高氏和元氏都是西北家族,但高氏比元氏更西北,元氏更类似于西边的家族,位置正正当当在文朝左边中央。
面对紫见如同名媛的举动,高道曾很好奇新鲜,元淇则是避之不及。
“我敬真人一杯。”高道曾掐着时机举杯,“干了,咱俩就是能穿一条裤子的好朋友。”
“一条裤子....”文朝将军们都呵呵笑起来,眼神在紫见脸上舔来舔去。
她生就娇媚态,也喜好脂粉装扮,整个人远看就是个诱人的美女。
紫见感觉自己被冒犯,受不了这些调侃和眼神盯梢。但她只是笑得更开,也举杯:“不敢,我不饮酒,以茶代酒。”
高道曾见她面无怒色,就抿抿嘴,这时候元淇看他,他索性飞快道:“真人,喝羊奶也行的,这里公牛公羊的奶最好喝。”

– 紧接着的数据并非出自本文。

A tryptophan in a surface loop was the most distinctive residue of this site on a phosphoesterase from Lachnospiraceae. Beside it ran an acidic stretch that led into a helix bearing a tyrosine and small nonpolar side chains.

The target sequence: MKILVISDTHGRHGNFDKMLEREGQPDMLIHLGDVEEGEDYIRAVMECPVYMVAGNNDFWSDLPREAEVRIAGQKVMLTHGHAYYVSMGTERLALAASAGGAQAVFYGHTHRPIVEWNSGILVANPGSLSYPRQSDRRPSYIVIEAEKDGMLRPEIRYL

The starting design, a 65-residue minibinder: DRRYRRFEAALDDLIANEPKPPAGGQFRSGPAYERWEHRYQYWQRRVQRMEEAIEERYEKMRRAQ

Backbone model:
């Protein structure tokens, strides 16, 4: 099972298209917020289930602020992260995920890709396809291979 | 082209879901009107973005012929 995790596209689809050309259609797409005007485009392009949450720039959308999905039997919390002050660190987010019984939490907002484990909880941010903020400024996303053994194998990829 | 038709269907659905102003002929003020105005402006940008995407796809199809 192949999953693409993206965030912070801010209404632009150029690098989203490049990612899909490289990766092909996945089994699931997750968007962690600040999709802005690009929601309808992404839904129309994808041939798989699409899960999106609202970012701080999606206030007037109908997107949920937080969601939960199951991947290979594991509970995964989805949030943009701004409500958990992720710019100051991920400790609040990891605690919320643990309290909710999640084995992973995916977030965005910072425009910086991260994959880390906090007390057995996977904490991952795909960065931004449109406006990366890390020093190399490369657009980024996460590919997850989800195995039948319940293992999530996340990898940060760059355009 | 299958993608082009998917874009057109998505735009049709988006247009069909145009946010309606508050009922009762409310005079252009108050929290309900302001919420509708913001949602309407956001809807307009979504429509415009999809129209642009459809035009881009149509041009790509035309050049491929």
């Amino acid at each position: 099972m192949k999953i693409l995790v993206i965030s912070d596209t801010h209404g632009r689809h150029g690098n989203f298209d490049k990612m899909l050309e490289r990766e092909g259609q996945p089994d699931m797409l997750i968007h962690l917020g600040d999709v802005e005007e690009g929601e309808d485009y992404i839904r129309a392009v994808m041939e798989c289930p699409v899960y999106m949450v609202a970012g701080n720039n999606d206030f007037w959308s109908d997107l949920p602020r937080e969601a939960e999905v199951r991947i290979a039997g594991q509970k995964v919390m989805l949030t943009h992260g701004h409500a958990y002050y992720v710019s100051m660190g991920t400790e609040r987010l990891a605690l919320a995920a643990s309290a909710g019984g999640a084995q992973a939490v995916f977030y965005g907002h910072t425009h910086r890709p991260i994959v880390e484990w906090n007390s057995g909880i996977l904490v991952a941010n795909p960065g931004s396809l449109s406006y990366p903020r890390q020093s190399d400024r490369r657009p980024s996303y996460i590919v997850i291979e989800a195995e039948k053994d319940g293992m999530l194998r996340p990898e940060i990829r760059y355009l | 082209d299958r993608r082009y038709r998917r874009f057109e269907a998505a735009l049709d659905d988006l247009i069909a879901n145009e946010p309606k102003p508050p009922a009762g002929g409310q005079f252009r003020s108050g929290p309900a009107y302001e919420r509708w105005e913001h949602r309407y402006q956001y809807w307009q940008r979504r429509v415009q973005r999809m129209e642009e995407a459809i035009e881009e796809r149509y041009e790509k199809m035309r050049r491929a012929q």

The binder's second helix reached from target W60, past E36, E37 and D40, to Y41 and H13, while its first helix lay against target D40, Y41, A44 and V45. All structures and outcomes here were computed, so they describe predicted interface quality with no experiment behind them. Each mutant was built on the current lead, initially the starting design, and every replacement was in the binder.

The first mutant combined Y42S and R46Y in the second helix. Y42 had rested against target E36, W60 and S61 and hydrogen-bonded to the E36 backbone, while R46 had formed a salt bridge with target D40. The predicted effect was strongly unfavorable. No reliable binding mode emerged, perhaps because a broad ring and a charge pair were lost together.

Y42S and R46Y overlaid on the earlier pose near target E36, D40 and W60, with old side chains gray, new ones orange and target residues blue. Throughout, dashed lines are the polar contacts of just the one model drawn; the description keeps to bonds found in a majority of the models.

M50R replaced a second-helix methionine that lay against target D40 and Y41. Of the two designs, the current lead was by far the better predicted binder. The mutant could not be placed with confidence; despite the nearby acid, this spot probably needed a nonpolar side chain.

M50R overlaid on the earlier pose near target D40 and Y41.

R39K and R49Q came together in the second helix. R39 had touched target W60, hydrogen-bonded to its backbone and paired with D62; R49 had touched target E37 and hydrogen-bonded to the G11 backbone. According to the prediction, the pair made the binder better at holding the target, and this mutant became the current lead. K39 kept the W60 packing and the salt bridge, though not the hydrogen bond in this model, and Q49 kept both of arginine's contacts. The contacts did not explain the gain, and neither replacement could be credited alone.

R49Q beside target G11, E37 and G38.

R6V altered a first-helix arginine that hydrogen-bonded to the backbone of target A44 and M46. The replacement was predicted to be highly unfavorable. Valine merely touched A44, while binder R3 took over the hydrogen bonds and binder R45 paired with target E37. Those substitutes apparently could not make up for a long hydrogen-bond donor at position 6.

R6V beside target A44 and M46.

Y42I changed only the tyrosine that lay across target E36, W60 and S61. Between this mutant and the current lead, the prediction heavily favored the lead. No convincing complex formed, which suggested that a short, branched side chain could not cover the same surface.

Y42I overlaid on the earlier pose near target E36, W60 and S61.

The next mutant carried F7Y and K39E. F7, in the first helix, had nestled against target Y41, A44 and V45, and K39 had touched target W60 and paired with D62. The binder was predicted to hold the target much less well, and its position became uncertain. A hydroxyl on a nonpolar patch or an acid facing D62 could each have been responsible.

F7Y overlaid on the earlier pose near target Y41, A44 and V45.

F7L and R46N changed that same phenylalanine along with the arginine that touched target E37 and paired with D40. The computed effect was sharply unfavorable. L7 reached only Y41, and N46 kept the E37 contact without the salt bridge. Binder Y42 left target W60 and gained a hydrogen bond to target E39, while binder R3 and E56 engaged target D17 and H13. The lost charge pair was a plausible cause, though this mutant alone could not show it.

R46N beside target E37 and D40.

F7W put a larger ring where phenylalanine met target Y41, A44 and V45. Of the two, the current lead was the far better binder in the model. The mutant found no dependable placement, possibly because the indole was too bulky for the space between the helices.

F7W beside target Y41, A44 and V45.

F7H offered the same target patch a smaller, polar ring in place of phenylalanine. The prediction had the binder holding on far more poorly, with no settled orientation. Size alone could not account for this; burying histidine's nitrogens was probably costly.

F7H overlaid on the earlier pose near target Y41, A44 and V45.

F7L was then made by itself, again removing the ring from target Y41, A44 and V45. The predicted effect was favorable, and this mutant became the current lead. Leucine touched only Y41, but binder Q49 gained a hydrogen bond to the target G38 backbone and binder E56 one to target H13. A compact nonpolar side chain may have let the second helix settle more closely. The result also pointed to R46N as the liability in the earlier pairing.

元淇皱眉有怒意,把一碟酱料递给高道曾的家奴,家奴捧上去放桌上,高道曾问:“兄弟什么意思?”
元淇看也不看紫见:“这酱料是斥女贰国特有。”
以前元淇以为自己一辈子不会到斥女贰国京城附近,但他还是来了。
元淇骨子里厌恶斥女贰国,觉得迩京大都只有名字大气而已。
紫见做出迷茫的表情:“公羊?....”她突然懂了,眉毛已经快要竖起来,却又耷拉下去,挤出笑颜,“别开玩笑了,高公子。”